Но погоди-ка! Если все, что я говорю, сбывается, значит – слушай внимательно! – значит, я могу сказать, чем она занята там, через две страницы от меня. «Через две страницы от меня она шагает по усаженной кипарисами дороге» – скажи я так сейчас, это осуществится? Быть может, уже осуществилось? Значит ли это, что я могу влиять на будущее?
И если так, могу ли я словами загнать ее в угол и заставить дожидаться меня?
Я могла бы сказать, что через две страницы девочка идет по белому листу и гравий хрустит у нее под ногами. Она пинает камень, и тот ударяется о следующее предложение, в котором в общих чертах и с пренебрежением к деталям описана форма карнизов и слуховых окон на фоне синего неба. В этом описании читатель, несомненно, узнает здание Специальной школы, а в следующем за ним придаточном предложении – болотистую пустошь, поросшую чертополохом и тянущуюся до самых холмов на горизонте.
Так вот что это было.
Не успевает Финстер коснуться ручки, как дверь перед ней распахивается; на пороге никого. Она слышит далекий гул – вероятно, звук моего голоса вперемешку со стуком пишущей машинки – тап-тап-тап. Хотя, может, это ветка дерева ритмично бьется о стекло, затем замирает и начинает биться снова – тап-тап-тап. Девочка заходит. Страницей-двумя позже в ту же дверь следом за ней заходит степенная дама с сосредоточенным и осунувшимся лицом. Это я, хотя в сейчас я еще даже не выбралась из оврага и не поднялась на первый холм, откуда видно главное здание школы, стоящей на небольшом возвышении, и игровое поле перед ним. Меня по-прежнему отделяет от него довольно большое расстояние, и оно скрыто за деревьями; в тени их крон темно, прохладно и сыро даже в летнюю жару. Совсем скоро в поле зрения появятся первые кипарисы по обе стороны от подъездной дорожки; темно-зеленые продолговатые штрихи. Теперь можно идти медленнее; панорама сужается, обрастает густым кустарником по краям и обрывается с поворотом дорожки, огибающей небольшое углубление в земле – то самое, что по весне наполняется водой и превращается в болото, а к середине лета – в вонючую лужу застывшего ила, где плодятся гигантские длинноногие медлительные комары и лягушки, которые, по рассказам, вполне годятся в пищу. Мое описание вполне натуралистично. В солнечный день, когда тень от человеческой фигуры ложится на нежащихся на солнце лягушек, те подпрыгивают ввысь. В это время года головастики еще не лишились хвостов, и лягушек на дорожке быть не может, но позже любой посетитель школы может видеть их в большом количестве, впрочем, как и слышать, как они шмякаются головами о колеса проезжающих автомобилей, в бестолковости своей подвергая себя большей опасности, чем если бы они просто сидели на месте и ждали, пока набежавшая тень не промелькнет мимо. Но вот болото позади (или останется позади, когда я там окажусь), и мы на небольшом возвышении, откуда видно красное кирпичное здание, пылающее в лучах раскаленного солнца, как обнаженное сердце.

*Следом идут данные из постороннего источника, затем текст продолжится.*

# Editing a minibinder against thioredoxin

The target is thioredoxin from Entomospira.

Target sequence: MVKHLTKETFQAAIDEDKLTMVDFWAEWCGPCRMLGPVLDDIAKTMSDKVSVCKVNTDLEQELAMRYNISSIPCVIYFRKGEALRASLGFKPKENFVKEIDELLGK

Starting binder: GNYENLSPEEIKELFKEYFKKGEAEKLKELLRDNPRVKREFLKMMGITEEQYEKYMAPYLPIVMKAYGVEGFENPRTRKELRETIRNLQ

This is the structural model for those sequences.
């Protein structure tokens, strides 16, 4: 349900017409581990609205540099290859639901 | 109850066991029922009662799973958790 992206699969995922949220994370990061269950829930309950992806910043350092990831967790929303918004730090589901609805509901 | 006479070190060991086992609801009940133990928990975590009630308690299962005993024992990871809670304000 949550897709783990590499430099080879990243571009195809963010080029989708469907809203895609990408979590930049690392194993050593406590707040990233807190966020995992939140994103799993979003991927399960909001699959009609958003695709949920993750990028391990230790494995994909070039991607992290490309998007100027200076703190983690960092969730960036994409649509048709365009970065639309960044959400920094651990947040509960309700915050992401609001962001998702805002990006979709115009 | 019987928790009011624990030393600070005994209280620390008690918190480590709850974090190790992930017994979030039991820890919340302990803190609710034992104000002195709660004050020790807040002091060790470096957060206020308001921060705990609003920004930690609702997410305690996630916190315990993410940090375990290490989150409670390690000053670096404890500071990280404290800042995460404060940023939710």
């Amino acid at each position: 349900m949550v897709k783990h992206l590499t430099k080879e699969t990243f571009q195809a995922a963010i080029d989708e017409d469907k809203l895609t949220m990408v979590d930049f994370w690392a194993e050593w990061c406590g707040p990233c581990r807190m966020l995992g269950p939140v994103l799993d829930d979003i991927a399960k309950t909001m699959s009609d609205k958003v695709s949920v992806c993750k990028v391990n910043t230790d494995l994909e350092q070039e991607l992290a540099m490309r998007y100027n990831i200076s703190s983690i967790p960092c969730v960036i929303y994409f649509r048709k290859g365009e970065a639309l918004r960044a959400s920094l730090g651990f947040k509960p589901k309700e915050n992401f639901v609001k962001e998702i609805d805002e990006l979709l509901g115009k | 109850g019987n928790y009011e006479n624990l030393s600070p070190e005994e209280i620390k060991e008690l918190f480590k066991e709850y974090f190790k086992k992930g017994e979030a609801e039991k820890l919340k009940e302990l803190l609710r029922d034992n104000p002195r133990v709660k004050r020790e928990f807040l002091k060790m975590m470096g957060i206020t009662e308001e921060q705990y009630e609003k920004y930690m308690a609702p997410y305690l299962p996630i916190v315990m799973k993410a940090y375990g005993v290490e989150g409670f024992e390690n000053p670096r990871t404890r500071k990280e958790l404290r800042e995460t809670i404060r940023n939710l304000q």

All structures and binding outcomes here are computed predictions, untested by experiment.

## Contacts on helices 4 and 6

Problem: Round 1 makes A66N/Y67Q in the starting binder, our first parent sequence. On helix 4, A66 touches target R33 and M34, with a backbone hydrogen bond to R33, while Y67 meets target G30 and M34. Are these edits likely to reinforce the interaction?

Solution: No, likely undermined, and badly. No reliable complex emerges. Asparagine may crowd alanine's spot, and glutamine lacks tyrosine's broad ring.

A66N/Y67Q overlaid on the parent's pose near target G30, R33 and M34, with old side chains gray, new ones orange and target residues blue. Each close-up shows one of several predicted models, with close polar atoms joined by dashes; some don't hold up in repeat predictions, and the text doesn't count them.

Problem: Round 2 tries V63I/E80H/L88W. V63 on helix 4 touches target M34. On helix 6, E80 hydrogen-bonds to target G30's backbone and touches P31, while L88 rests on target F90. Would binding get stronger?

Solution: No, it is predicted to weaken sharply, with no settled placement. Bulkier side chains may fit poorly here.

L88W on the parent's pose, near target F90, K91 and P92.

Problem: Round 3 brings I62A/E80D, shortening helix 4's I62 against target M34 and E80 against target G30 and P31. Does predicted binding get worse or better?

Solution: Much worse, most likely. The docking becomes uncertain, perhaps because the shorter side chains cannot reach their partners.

Никак не пойму, с чего я вдруг взялась повторять проверенные формулы нашей достопочтенной проводницы мисс Кэвендиш, которая работает у нас на полставки с незапамятных времен, и пытаться вернуть прошлое, хотя должна предвосхищать будущее. Только здесь, в этом краю, прошлое может становиться будущим. В краю, где времени не существует вовсе, нет смысла проводить различия между прошлым, будущим и настоящим. Они здесь настолько неважны, что порой я задаюсь вопросом, есть ли закон, препятствующий будущему наступить здесь раньше времени. В краю мертвых все времена сосуществуют, а следовательно, мой призрак уже бродит где-то рядом, он был здесь всегда; держал мне теплое местечко, как закладка в книге.